Filter the entries, keeping every line with the word "does".

##### Data shown

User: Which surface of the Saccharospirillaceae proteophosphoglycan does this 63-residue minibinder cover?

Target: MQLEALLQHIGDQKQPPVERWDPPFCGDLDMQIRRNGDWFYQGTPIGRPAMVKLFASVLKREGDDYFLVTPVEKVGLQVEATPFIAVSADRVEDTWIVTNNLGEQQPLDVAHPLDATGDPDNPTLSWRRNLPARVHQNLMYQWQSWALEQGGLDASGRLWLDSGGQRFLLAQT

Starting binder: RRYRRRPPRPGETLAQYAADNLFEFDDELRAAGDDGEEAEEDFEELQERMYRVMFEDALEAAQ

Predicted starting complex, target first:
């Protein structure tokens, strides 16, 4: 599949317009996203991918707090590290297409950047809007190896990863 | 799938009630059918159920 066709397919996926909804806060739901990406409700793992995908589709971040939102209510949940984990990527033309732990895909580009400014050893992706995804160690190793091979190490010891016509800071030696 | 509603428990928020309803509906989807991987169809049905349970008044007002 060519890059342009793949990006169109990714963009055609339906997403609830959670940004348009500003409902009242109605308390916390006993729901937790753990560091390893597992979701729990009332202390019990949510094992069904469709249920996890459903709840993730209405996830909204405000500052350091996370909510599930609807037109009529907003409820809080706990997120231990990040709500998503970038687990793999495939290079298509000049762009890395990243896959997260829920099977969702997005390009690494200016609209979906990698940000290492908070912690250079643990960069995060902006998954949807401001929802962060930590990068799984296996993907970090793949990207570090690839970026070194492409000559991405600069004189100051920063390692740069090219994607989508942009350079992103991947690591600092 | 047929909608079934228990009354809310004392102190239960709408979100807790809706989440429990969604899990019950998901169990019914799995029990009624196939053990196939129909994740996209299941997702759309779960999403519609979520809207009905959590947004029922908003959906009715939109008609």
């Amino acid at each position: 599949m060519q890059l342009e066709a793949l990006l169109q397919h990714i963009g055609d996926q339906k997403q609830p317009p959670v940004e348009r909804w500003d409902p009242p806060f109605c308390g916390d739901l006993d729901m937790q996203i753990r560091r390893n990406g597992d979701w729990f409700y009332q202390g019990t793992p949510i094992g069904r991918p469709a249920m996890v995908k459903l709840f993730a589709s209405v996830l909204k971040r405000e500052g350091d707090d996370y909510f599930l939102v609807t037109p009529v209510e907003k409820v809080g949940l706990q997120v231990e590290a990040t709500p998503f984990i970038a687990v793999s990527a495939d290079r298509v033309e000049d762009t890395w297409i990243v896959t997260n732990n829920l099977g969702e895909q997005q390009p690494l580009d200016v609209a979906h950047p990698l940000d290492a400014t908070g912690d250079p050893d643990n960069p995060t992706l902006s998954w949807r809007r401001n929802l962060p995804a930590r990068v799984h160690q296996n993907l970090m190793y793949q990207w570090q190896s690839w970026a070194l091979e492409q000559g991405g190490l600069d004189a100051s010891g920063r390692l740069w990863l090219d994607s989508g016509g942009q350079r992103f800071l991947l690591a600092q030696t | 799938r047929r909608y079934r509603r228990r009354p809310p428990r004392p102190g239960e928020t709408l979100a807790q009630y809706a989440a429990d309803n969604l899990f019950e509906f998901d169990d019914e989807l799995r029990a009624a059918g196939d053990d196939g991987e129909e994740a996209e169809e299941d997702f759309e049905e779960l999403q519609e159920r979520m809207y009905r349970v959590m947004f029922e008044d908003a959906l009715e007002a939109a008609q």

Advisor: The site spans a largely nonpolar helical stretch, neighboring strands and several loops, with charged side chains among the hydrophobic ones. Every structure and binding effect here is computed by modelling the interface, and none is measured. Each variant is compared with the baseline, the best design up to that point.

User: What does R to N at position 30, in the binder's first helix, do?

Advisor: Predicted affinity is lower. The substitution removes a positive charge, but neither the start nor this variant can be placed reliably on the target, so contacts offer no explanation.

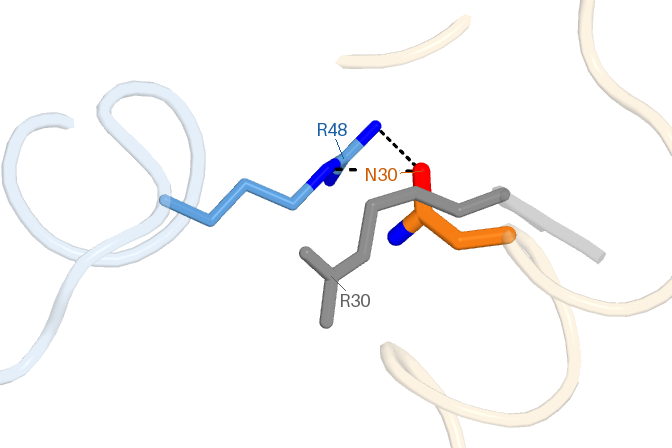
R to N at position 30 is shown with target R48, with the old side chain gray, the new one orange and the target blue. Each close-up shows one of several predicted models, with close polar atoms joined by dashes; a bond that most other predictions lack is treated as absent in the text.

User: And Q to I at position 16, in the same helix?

##########

- _Output below_
User: Which surface of the Saccharospirillaceae proteophosphoglycan does this 63-residue minibinder cover?
User: What does R to N at position 30, in the binder's first helix, do?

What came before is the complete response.